Редкий художник так мало отдалялся от им созданного, и никогда и никто не жил так полно в своих творениях. Немцу и французу было бы легче попрать злосчастные моральные представления, но Эдгар По, рожденный и воспитанный особым образом, влачил у себя в душе угнетающее богобоязненное благочестие, от которого никогда не мог окончательно избавиться. До самых последних дней своих не размыкал По круговорот добра и зла. Это древнее пуританское проклятие довлело над ним, и ни одна обещанная викторианами казнь не миновала его – бедная его душа испила чашу преисподних страданий Иеронима Босха, Брейгеля и Гойи до окончательной капли.
О да, будь он преступником въяве, а не только в снах, заверши он свое существование на виселице, а не в больнице для бедняков, его жизнь была бы несчастной и жалкой… но не такой ужасной.
Но священные храмы подчас возводятся на костях, а лилии охотно растут на полях брани, залитых кровью. И нам выпало счастье увидеть великолепные цветы, выросшие из отравленного сердца Эдгара-поэта.
* * *
В парке Альгамбры плещут ручьи. Маленькие озорные ручейки, как весело щебечут они и журчат! Они быстро текут мимо по своим выложенным галькой руслам – точно такие же скоротечные, как и редкие счастливые часы в жизни поэта, те часы или даже минуты, когда он мог отдаваться невинным забавам.

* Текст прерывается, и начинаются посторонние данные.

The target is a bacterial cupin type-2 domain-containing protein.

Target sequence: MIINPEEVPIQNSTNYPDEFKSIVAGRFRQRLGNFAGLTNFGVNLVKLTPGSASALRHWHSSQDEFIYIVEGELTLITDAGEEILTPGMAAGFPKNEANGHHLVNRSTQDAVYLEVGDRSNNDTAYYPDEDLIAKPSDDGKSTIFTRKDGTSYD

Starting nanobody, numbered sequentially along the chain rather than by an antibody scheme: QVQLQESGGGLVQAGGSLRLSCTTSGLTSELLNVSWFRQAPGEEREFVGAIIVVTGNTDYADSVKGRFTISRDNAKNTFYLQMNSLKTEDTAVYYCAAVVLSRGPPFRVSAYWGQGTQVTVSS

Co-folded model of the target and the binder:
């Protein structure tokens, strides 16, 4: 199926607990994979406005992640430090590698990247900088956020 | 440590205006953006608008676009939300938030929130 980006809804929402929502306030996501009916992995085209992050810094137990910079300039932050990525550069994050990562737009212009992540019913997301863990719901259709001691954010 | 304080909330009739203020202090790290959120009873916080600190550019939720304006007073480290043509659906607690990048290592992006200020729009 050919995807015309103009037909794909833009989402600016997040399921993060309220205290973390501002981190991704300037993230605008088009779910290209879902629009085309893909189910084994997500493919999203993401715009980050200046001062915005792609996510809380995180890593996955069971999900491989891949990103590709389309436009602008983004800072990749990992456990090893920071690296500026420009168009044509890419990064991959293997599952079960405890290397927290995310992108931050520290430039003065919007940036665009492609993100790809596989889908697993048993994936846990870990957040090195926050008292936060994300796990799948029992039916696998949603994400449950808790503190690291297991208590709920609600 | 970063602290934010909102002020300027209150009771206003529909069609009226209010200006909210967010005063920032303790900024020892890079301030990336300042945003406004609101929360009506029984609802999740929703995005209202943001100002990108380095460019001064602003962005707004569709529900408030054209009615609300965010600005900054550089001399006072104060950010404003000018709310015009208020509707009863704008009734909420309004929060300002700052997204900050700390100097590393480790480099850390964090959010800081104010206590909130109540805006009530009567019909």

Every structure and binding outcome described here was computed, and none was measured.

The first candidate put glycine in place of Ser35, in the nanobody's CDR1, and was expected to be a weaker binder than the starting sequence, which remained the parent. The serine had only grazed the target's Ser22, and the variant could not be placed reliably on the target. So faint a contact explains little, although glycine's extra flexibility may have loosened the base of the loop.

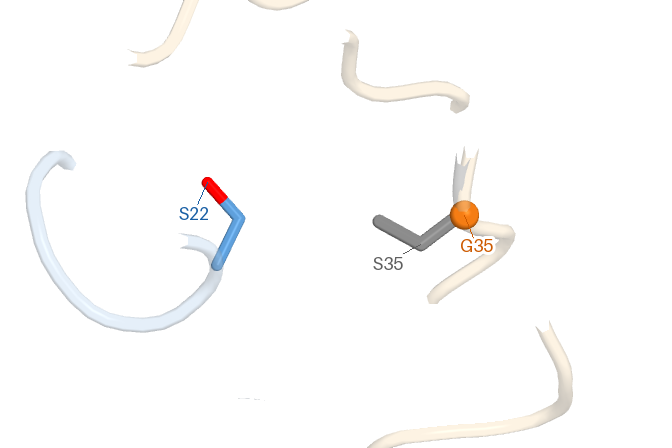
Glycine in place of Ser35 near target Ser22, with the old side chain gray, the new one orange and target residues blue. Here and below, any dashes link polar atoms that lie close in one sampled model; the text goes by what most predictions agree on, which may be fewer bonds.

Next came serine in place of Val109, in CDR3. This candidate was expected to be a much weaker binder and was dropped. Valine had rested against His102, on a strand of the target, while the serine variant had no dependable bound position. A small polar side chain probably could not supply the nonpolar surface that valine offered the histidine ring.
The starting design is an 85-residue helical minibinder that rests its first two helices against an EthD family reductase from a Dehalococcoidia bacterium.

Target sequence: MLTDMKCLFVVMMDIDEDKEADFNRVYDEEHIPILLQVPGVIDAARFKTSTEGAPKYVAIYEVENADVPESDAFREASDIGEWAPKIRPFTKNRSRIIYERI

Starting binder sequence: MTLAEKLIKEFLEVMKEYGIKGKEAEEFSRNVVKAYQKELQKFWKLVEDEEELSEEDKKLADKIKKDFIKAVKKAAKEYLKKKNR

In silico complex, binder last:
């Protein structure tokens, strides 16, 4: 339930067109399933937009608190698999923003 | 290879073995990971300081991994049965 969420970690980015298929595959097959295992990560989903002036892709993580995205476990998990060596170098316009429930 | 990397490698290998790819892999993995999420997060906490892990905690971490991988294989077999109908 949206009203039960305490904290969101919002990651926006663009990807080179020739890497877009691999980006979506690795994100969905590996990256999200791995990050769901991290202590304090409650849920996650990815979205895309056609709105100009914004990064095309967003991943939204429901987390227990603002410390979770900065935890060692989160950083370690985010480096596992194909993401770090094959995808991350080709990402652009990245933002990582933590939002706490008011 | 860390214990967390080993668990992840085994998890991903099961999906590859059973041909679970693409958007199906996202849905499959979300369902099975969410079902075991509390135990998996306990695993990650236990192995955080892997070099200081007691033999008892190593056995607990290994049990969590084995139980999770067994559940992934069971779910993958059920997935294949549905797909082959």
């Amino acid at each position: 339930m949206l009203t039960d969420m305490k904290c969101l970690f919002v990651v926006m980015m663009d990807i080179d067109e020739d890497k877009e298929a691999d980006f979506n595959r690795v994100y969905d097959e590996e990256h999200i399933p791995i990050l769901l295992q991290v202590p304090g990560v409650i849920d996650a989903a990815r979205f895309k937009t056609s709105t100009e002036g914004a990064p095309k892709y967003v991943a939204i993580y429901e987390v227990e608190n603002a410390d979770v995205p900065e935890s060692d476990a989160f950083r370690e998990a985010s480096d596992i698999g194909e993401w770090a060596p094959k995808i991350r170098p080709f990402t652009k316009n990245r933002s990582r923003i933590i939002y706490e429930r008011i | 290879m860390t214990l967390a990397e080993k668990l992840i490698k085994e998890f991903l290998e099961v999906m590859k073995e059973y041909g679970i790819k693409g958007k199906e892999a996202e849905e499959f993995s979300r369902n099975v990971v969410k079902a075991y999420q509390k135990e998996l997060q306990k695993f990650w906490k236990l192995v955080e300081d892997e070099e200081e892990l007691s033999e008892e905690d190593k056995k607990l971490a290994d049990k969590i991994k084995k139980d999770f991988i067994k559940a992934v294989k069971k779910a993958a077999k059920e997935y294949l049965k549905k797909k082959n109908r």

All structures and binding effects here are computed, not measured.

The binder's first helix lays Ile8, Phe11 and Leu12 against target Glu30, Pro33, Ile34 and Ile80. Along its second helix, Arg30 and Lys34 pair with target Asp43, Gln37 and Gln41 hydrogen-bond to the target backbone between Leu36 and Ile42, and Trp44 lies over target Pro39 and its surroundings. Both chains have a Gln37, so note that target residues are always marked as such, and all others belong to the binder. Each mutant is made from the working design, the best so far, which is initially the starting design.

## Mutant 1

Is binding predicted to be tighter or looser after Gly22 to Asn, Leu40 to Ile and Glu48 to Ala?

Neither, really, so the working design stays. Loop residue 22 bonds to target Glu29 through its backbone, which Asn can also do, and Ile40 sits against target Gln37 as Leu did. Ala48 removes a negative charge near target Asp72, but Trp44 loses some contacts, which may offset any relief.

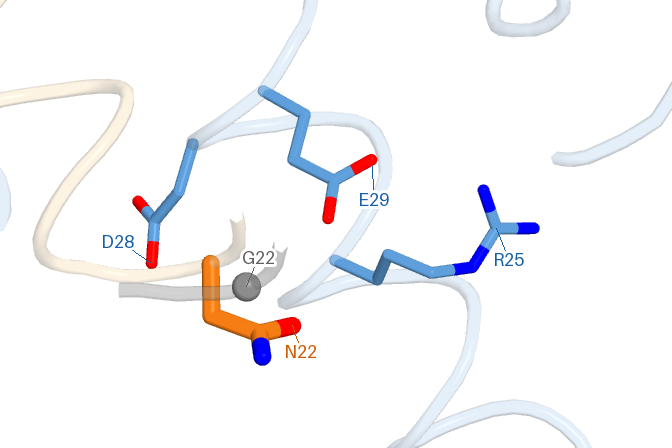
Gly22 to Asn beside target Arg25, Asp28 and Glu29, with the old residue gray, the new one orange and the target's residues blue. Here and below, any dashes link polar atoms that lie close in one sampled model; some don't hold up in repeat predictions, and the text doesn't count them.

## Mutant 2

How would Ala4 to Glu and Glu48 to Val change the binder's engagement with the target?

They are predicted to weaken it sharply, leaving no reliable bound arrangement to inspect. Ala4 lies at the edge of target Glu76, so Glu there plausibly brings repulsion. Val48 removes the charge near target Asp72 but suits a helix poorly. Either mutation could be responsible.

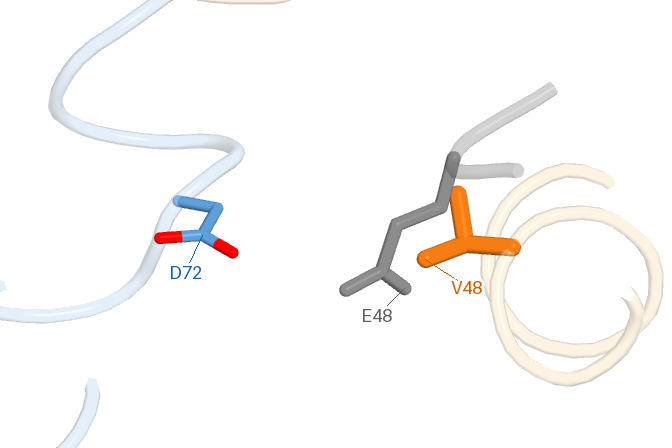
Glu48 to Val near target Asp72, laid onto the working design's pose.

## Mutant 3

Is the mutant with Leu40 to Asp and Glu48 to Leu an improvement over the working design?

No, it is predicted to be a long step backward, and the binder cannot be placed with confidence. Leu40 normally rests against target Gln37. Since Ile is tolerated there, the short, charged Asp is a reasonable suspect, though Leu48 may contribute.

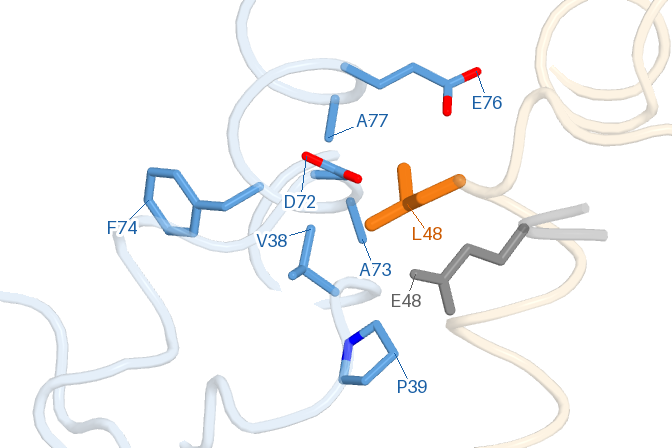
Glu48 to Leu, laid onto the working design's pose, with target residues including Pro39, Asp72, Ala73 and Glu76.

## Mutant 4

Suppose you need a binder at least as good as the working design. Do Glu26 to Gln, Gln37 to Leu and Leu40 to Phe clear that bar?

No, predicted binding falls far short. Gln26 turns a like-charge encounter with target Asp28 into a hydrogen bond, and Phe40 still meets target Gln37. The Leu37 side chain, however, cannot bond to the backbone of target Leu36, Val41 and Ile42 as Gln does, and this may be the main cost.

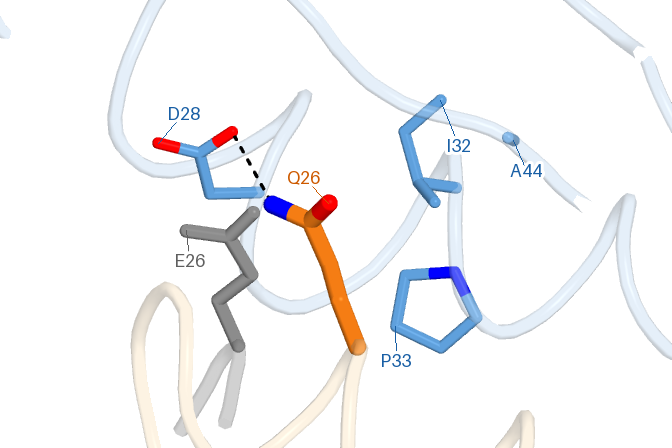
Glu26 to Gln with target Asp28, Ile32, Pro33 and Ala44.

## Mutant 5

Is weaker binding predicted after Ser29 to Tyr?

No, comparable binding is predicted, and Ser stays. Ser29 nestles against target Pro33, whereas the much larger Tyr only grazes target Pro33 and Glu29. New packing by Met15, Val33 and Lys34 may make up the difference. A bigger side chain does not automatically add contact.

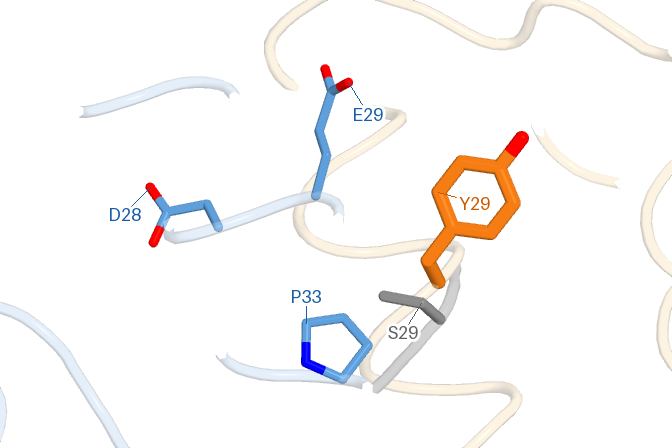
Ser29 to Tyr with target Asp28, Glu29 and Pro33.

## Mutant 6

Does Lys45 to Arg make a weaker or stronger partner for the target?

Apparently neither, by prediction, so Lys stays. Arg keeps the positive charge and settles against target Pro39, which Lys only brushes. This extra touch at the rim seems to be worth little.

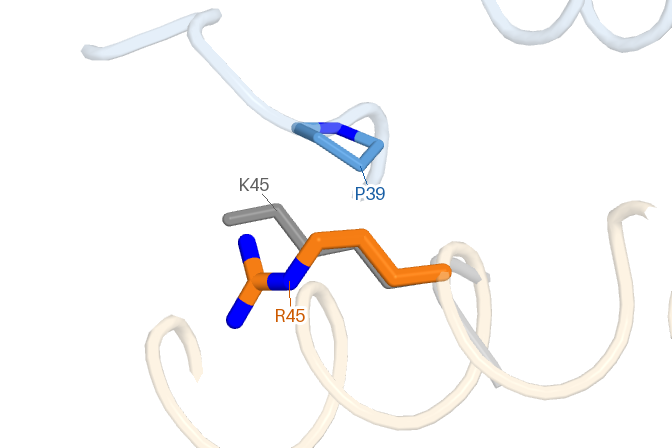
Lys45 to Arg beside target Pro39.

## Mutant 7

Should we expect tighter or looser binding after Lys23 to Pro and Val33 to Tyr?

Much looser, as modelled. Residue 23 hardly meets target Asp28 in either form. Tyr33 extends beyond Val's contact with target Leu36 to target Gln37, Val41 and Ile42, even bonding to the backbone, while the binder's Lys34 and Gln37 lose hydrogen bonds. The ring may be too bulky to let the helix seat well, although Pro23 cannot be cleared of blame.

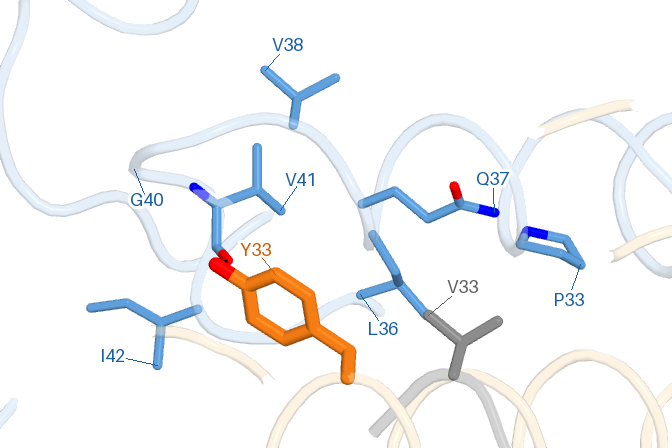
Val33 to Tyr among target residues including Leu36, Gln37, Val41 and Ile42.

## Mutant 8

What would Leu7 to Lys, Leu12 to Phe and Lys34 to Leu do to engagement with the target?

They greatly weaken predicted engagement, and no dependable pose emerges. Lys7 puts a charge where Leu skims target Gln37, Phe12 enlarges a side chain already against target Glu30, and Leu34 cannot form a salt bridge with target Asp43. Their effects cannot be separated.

Да, По видел и светлые сны – например, о мужичонке с непомерно большим носом, которым вдруг восхитился весь мир, от художников, желающих изобразить его, до знатных дам, стремящихся запечатлеть на нем поцелуй. А рассказ, посвященный этому оригиналу и чудаку, «Светский лев»[84], во многом предвосхитил стиль Марка Твена – только у По такие гротески и преувеличения даже более «воздушные» и естественные! Ни в одной другой его истории так полно не раскрыт талант По-каламбуриста.
Он посмеивается над нищенской похлебкой, которой потчуют еженедельники своих благонравных читателей, учит мисс Зенобию, как нужно писать сенсационный рассказ для журнала «Блэквуд», дает голос досточтимому мистеру Каквасу Таму, эсквайру и издателю «Абракадабры», чтобы тот занятно сплетничал о своей литературной жизни. Как легко, как незлобиво и уместно шутит этот угрюмый поэт – точно журчит ручеек, бегущий через парк Альгамбры…
Но вслушайтесь – примешивается к тому звуку и тоскливая, страждущая нота.
Это всего лишь соловей кричит там, за журчанием воды – и будто бы в птичьем крохотном теле тоже сокрыт голос поэта! Такой чистый и непорочный, что посрамить мог бы и святую Цецилию Римскую, принудил бы бросить в досаде скрипку наземь. И Аполлон отказался бы от своей лиры, услышь он его. Пусть даже сам Ад не был достаточно глубок для поэта в его греховных снах, пречистые небеса не вполне высоки для одухотворенных его песен.